Foto: Lídia Moura

“Há entre nós algo melhor que um amor: uma cumplicidade.” – Marguerite Yourcenar

Vários poderiam ser os temas para trazer a lume nesta edição. A guerra entre a Rússia e a Ucrânia seria o primeiro, obviamente. As mortes, a destruição e as atitudes cruéis de um megalómano que se considera deus na terra continuam a ser expostas, como se de um filme de ficção se tratasse, que revolta de início e que depois se relativiza. A megalomania, a guerra, a fome e as mortes têm outros rostos, noutros lugares, embora tenham perdido o mediatismo. A pandemia e o número de vítimas já não abre os telejornais nem são notícia de primeira página nos jornais nacionais, apesar de haver ainda situações problemáticas.

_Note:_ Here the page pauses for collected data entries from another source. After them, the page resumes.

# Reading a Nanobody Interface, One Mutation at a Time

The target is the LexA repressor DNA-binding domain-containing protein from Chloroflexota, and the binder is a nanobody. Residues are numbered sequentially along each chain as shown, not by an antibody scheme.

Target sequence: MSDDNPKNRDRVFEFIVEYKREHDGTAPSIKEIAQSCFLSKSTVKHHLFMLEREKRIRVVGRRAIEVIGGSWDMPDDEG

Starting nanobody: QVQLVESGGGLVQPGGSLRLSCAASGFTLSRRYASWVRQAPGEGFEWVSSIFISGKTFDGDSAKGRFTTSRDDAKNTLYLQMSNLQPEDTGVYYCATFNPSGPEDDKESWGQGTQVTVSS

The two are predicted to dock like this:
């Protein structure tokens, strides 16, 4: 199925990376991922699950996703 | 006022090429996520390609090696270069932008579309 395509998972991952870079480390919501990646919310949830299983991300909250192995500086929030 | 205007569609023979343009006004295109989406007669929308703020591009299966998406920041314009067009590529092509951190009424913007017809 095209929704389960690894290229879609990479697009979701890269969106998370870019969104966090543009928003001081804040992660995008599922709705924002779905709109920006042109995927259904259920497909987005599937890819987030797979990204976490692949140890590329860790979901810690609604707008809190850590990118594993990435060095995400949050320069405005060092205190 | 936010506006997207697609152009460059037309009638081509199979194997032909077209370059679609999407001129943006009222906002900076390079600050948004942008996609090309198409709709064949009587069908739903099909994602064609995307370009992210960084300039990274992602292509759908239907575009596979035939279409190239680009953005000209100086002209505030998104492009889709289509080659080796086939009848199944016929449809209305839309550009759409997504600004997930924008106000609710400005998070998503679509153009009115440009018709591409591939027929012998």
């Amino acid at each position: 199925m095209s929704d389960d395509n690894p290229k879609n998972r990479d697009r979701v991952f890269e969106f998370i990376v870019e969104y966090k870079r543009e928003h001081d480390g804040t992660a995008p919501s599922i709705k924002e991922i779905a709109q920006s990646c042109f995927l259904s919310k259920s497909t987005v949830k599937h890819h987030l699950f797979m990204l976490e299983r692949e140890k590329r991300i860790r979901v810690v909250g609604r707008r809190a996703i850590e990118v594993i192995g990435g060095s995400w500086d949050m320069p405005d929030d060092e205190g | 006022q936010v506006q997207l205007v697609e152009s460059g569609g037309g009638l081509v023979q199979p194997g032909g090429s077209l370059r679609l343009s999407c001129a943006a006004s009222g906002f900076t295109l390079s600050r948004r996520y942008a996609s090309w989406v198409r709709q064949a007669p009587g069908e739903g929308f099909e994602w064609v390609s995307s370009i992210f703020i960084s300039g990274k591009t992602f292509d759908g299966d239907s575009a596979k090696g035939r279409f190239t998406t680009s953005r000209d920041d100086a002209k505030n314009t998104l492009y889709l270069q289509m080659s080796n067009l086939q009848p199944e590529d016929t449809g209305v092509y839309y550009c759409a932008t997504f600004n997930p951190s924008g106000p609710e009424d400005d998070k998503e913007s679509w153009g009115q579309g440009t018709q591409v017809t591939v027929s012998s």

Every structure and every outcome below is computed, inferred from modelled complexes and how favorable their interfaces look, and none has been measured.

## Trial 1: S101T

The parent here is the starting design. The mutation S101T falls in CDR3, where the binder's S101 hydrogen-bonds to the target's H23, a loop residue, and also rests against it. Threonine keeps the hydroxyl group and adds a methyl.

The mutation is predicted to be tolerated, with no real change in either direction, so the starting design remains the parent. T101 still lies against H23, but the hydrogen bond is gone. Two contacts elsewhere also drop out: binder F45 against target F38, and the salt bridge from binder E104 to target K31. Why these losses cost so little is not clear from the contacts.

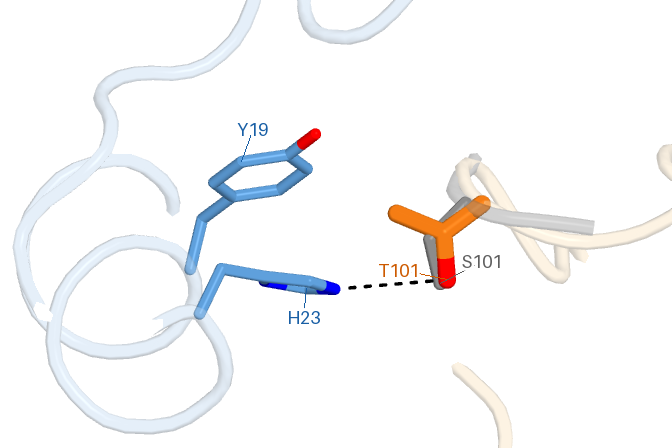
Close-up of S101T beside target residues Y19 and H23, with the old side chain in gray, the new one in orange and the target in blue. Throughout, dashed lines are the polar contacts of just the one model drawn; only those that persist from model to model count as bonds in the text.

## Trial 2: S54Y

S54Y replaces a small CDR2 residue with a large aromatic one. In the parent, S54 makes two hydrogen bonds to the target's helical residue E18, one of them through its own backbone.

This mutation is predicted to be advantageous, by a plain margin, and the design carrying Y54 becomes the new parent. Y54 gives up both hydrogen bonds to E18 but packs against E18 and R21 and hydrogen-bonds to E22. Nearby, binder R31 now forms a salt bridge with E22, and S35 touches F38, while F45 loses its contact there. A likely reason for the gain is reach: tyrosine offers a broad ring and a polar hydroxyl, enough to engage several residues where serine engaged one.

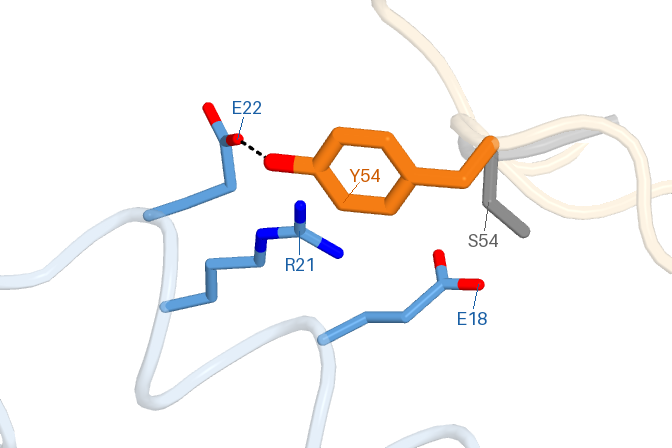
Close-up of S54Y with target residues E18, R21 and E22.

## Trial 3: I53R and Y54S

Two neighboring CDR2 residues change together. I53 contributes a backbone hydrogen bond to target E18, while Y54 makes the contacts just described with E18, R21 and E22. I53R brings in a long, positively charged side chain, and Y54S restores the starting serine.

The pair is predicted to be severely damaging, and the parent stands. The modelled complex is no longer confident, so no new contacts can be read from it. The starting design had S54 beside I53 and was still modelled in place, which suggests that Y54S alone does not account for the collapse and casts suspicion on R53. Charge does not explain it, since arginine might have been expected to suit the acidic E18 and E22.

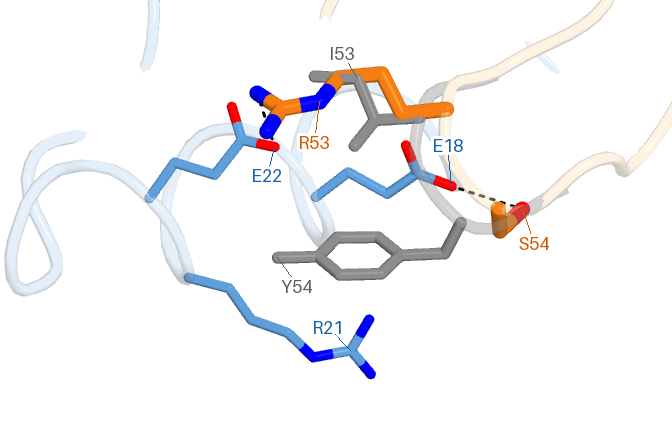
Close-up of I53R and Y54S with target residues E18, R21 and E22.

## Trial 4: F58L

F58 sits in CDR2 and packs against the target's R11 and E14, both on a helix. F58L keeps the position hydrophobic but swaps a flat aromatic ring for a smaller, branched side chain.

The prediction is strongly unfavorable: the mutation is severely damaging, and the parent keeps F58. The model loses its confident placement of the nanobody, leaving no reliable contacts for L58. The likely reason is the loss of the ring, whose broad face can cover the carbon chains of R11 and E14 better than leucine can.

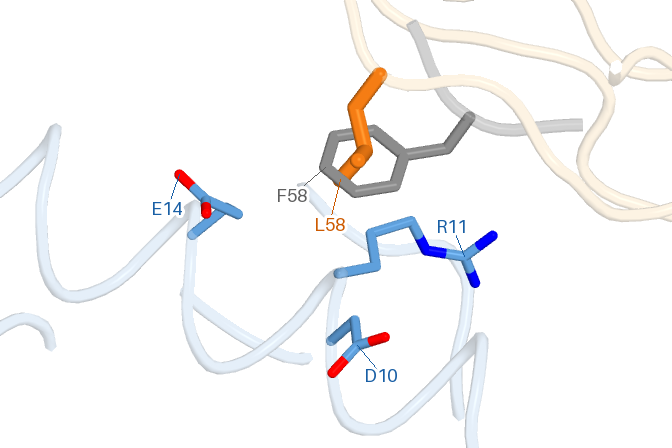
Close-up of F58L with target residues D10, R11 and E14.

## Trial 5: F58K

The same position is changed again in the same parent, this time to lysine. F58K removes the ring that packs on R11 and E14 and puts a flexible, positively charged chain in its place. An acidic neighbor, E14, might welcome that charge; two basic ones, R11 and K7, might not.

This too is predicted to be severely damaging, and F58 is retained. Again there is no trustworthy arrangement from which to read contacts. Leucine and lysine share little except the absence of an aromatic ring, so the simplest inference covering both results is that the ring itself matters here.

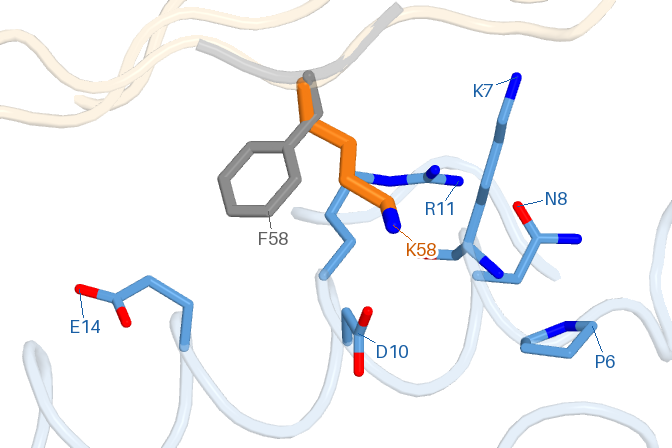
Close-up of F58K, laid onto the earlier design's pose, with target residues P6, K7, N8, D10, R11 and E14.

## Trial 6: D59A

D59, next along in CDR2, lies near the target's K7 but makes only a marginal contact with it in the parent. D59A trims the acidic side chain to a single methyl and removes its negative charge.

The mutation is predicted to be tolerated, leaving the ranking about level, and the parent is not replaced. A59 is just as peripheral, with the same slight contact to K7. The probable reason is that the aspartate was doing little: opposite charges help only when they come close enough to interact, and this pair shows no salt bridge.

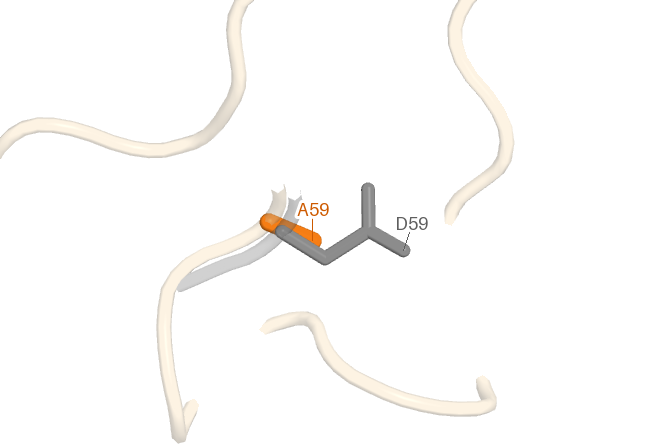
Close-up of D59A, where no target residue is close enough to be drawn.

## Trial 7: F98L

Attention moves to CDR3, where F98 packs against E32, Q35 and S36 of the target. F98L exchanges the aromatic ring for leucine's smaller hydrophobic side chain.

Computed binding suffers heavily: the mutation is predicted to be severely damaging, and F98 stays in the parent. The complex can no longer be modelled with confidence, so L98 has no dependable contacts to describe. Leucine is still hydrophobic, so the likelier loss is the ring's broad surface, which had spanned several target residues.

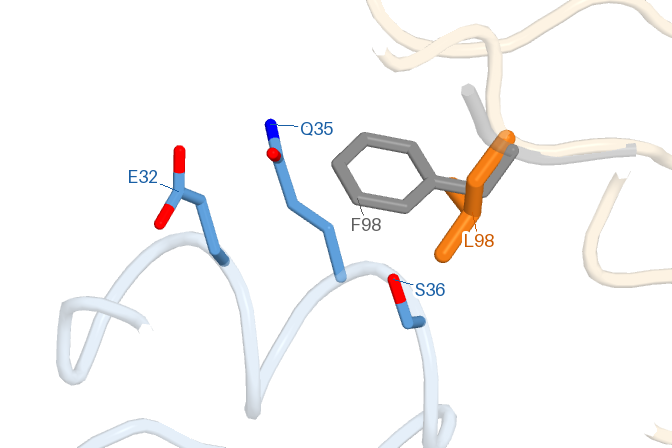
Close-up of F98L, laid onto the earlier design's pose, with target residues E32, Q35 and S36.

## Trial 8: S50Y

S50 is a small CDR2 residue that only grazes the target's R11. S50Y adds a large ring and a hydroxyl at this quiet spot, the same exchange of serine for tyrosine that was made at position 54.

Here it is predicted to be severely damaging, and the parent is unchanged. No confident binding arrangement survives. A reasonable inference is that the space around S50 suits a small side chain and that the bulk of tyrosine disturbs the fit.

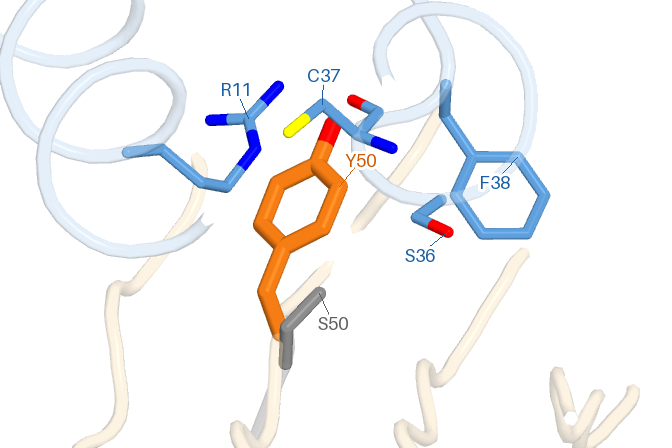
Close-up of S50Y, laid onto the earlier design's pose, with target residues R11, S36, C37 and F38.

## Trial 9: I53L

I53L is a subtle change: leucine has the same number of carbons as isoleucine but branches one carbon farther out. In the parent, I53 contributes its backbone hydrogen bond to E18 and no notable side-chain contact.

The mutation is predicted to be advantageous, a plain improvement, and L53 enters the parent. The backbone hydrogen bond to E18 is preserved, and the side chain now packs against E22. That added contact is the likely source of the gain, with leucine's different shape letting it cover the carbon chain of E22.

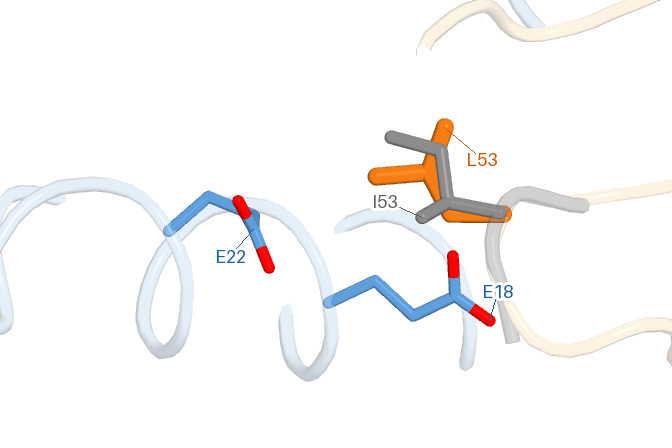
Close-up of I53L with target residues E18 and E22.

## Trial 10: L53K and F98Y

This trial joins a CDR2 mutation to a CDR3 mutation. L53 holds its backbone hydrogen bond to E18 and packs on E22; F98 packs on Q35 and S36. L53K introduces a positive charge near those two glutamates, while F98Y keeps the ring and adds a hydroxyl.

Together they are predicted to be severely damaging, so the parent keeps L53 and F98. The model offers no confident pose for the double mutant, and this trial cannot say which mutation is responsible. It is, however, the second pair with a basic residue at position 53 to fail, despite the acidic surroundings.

Falar do tempo não seria de forma alguma viável, pois sabemos que neste e nos próximos meses o sol será rei e senhor e se nalguns dias nos parece mais escondido pelas nuvens, noutros há que arregala os olhos, como dizia a minha mãe (expressão que me provocava um sorriso, pois era uma forma bem diferente de humanizar o astro-rei que controla a vida na terra e aquece e alimenta aleatoriamente todos os seres, homens, animais e plantas). Podia falar da inauguração da nova avenida em Vila Meã e dos benefícios para a região, mas as notícias e as imagens fazem jus ao acontecimento, o mesmo sucedendo com outras notícias relacionadas com festividades regionais, agora tão urgentes e necessárias, depois de tanto tempo de reclusão social. Também não vou falar das artes em geral. Vila Meã tem dinamizado várias atividades de literatura, trazendo escritores e mostrando o que se escreve e como se escreve. O aplauso dessa iniciativa também cabe neste jornal e ele tem-lhe atribuído um espaço próprio e se não tem sido aplicado a todos é porque nem todos se têm revelado disponíveis para responderem às solicitações. Muito menos comentaria a apresentação de mais um livro meu nesta que considero a minha terra, pois nela vivo, apesar de ter nascido longe daqui (apenas seria oportuno reiterar a gratidão a todos os que estiveram presentes, pois esses, sim, fizeram falta.)

“De memórias nos fazemos” é o título de um livro que sabia disponível há pouco tempo e que adquiri mal o encontrei. Estamos no ano de celebração do centenário do nascimento de Saramago (já aqui foi referido) e ele foi escrito com esse pretexto. São tantos, pensarão certamente, pois todos os homens das letras gostarão de falar de um homem que levou, através da arte da escrita, Portugal ao mundo.

Trata-se do testemunho de uma vida, de afetos, vivências, diálogos, de alguém que acompanhou durante alguns anos o homem, o escritor, o Nobel – Violante Saramago Matos, filha de José Saramago e de Ilda Reis. De tudo o que li com sofreguidão contida, (e fi-lo numa atitude de filha artística, pois regresso muitas vezes aos livros de Saramago, não só para explorar com os alunos aqueles que fazem parte dos conteúdos programáticos, e quando se gosta de um escritor procura-se saber o máximo sobre ele) retenho uma palavra: cumplicidade. Na verdade, é com ela que se partilha a sabedoria e se aceita e se escuta, abrindo-se, ao mesmo tempo, a porta à presença do outro. Ler um livro é ser cúmplice da criação, do parto de uma obra e posteriormente do seu crescimento. O leitor é cúmplice do autor. Só dessa forma tem sentido a arte como entrega e como partilha. É preciso ter coragem para ser leitor, como disse um dia Lídia Jorge. Particularmente hoje, que vivemos no império da imagem tão vulgarizada pelas redes socias. Acrescento apenas que o título serve também de subtítulo da primeira parte do livro, sendo a segunda “E de livros também”, finalizando com “Empurrões” (entenda-se a metáfora para os estímulos do pai e da mãe). Parafraseando, então, estas frases com brevíssimas alterações, concluiria eu: “De memórias nos fazemos, de livros também e ainda de empurrões”.